= Ken Schaffer =

American inventor

Ken Schaffer (born 1947) is an American inventor and former publicist.

==Inventor==

In 1975 Schaffer invented the Schaffer–Vega diversity system, a low-noise/wide dynamic range wireless guitar system that was form-factored as a wireless microphone in 1976. Schaffer–Vega made approximately one thousand wireless systems that retailed for $4,400 each. Among the first bands to adopt the system were the Rolling Stones, Kiss, and AC/DC. Additionally, NASA used Schaffer's wireless microphones to improve astronaut voice communication.

In the 1980s, Schaffer developed a satellite tracking system that made it possible for United States intelligence agencies to monitor the internal television of the then-Soviet Union. The system tapped into the Soviet Molniya non-geosynchronous satellite constellation, which carried Moscow television to the Far North. With software engineer Warren Musselman, he developed an Apple II-based automatic tracking system based on a red 3 meter (10') dish on the roof of Columbia University's International Affair Institute in Manhattan, allowing Soviet Studies graduate students to watch live Russian television. Other systems were installed at the University of Virginia, Charlottesville, The University of Michigan (Ann Arbor), The University of Pennsylvania, and various private owners. Schaffer then conceived and executed a project through which the fledgling Discovery Channel devoted a week to carrying Russian TV, for which he shared the National Cable Television Association's Golden Ace award.

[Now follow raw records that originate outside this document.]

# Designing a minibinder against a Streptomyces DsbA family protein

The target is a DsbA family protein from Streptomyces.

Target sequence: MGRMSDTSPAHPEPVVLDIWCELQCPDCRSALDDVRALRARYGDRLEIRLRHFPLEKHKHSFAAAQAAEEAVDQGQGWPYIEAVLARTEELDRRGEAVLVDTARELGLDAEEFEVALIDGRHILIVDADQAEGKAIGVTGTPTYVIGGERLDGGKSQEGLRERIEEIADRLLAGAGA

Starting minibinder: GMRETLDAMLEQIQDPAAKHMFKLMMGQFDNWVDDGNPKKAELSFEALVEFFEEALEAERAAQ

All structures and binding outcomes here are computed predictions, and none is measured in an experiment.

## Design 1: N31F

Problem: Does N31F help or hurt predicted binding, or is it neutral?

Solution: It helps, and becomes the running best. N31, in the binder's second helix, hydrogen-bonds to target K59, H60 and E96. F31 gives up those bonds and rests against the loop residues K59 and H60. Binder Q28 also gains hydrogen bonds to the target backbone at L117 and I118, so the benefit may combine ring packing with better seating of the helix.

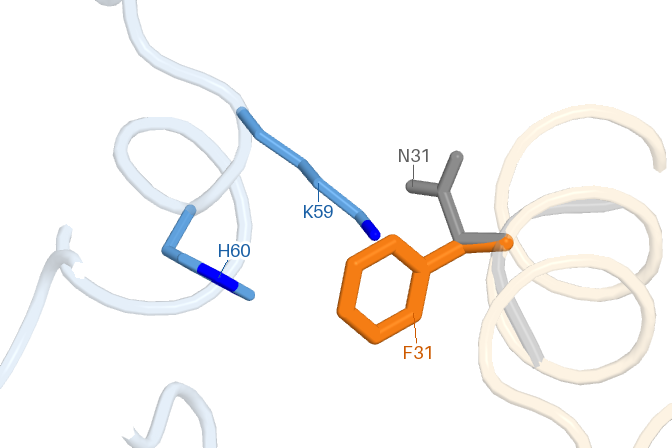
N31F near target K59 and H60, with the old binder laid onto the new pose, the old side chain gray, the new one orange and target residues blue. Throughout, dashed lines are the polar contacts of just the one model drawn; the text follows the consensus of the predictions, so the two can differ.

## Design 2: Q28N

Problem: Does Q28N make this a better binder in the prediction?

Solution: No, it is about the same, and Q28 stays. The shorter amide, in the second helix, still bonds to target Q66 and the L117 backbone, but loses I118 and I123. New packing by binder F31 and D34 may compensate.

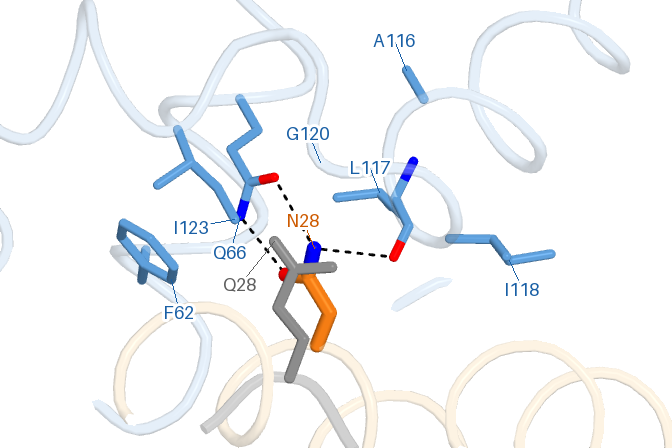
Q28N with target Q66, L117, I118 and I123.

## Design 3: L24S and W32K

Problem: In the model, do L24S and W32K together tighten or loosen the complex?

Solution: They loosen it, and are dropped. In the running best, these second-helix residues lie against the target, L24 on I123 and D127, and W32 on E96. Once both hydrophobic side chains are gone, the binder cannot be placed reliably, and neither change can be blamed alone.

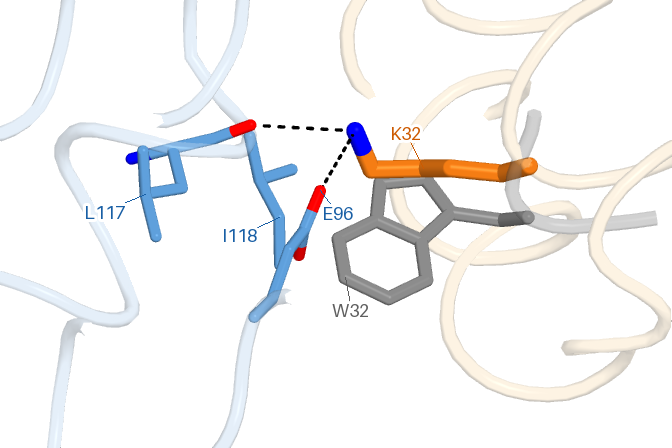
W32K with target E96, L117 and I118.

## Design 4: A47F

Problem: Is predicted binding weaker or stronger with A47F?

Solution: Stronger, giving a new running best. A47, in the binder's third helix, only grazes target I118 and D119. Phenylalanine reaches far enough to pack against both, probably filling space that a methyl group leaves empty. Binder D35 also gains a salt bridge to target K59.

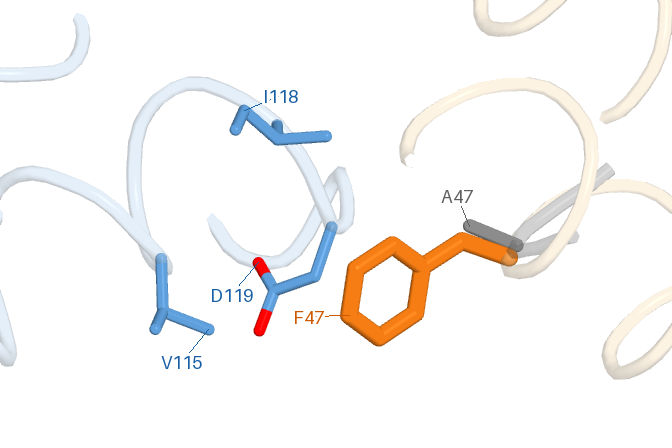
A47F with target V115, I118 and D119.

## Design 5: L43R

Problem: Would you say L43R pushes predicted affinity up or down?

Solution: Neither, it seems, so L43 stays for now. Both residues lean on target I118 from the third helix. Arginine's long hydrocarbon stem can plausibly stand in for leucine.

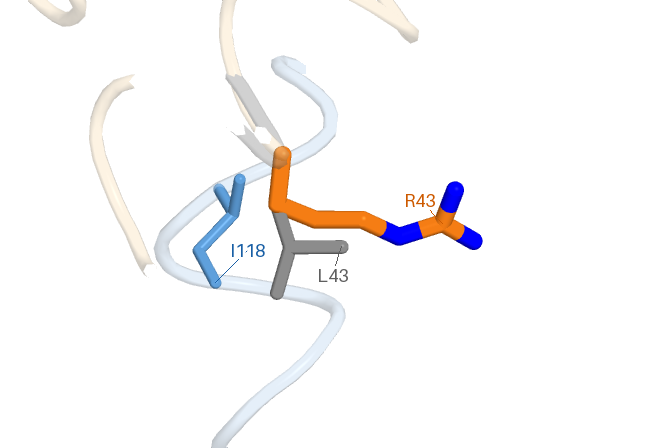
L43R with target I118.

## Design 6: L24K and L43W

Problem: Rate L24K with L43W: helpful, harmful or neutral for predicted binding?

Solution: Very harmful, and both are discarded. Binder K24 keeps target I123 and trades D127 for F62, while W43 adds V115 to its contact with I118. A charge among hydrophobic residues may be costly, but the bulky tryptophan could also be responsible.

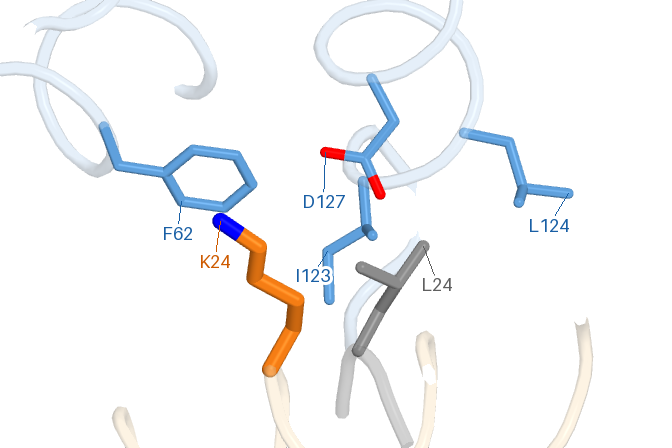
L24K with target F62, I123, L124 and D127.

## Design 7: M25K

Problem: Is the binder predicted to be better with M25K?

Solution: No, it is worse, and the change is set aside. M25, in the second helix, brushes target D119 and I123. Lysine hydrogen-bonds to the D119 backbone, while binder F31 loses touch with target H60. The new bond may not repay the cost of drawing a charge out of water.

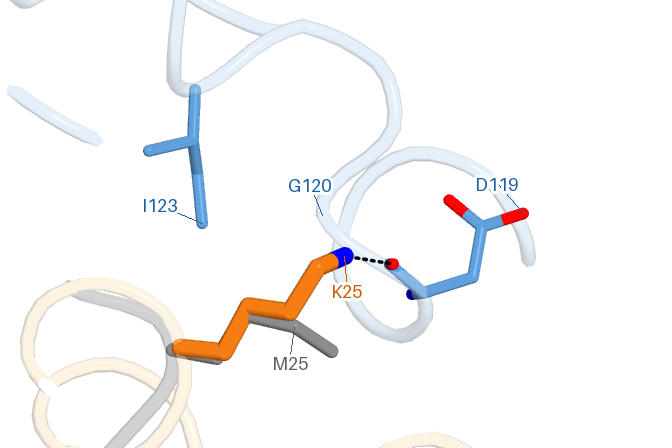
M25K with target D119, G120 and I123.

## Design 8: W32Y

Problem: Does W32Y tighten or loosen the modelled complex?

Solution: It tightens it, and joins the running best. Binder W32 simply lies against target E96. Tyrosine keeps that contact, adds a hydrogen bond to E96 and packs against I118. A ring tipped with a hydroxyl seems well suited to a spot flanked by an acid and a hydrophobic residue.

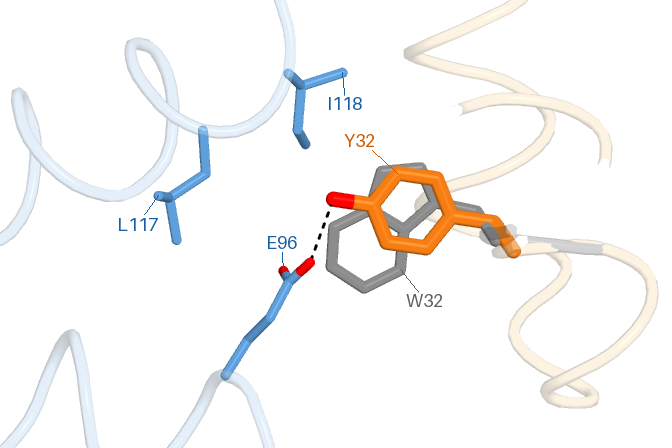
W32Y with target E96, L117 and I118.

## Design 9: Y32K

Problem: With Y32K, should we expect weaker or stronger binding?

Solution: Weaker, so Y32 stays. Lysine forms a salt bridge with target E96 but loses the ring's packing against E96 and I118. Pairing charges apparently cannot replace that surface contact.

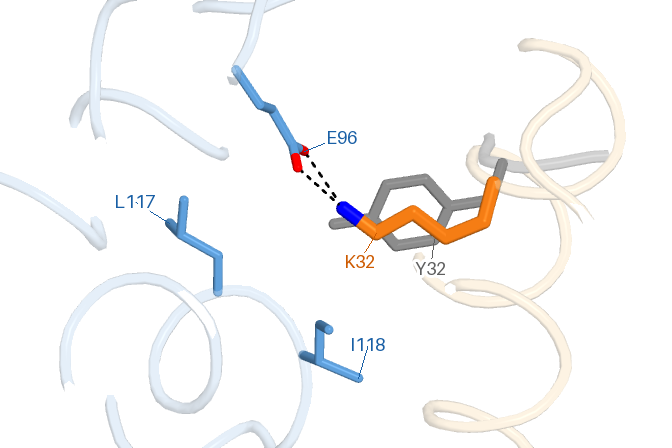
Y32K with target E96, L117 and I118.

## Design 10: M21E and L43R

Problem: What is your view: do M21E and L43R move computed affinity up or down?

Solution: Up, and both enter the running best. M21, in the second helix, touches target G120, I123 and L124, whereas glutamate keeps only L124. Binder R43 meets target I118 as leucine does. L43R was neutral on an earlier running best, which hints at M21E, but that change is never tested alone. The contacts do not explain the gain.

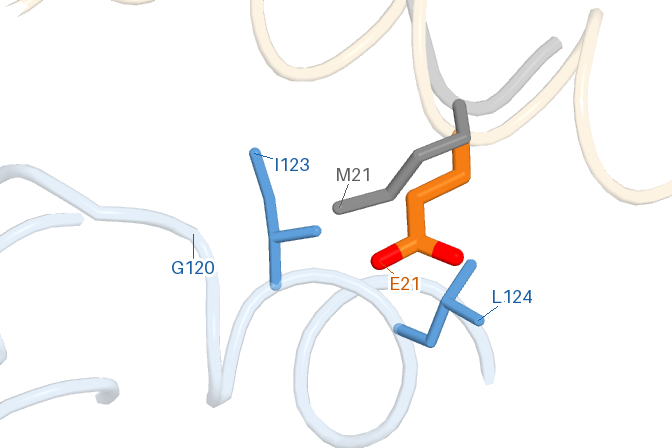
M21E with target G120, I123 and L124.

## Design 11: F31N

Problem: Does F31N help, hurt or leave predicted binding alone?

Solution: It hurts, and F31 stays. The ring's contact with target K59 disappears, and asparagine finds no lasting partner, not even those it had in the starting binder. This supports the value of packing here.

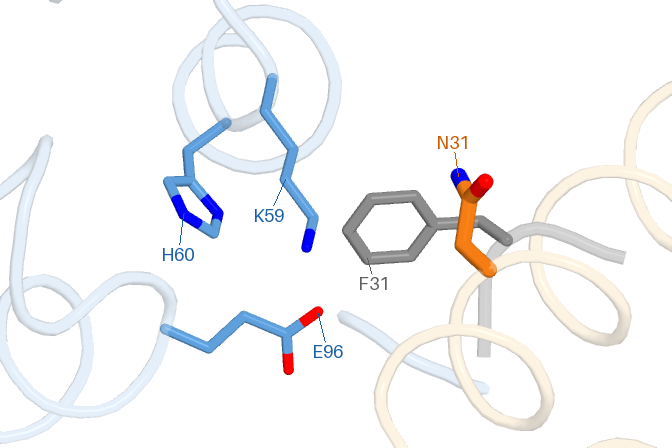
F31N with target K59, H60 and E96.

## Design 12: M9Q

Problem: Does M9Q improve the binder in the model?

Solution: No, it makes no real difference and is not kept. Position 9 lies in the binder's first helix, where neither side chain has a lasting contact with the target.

In 2003, Schaffer invented a device called TV2Me, which enables customers to access their cable TV channels from anywhere in the world via a broadband Internet connection. The concept TV2Me introduced became known as 'placeshifting', as opposed to 'timeshifting'. The first TV2Me unit was purchased by musician Sting, who used it especially to follow his favourite football team, Newcastle United as he toured.

==Publicist==

In the late 1960s and 1970s, Schaffer was publicist for Jimi Hendrix, Steven Tyler of Aerosmith, Todd Rundgren, Alice Cooper and for the Comet Kohoutek (on behalf of the American Museum of Natural History's Hayden Planetarium), among others, and in the 1980s Boris Grebenshchikov. Schaffer designed and custom built the guitar John Lennon used on his last album, Double Fantasy and promoted Lennon's favorite movie, Alejandro Jodorowsky's El Topo, which ignited the cult of the Midnight Movie. In 1987, Schaffer conceived of a project which brought Russian singer/songwriter Boris Grebenshchikov, often described as the "Bob Dylan of Russia" to the West. Grebenshchikov recorded an album for Columbia Records produced by Dave Stewart that featured Eurythmics's Annie Lennox and the Pretenders' Chrissie Hynde was the first music collaboration between a Russian and Westerners. The project was documented by director Michael Apted in "The Long Way Home", who filmed Schaffer and Grebenshchikov in Saint Petersburg, Moscow, London, New York and Los Angeles.

==Personal life==

Schaffer was married to Belarusian actress Alla Kliouka, who played Svetlana Kirilenko on HBO's The Sopranos.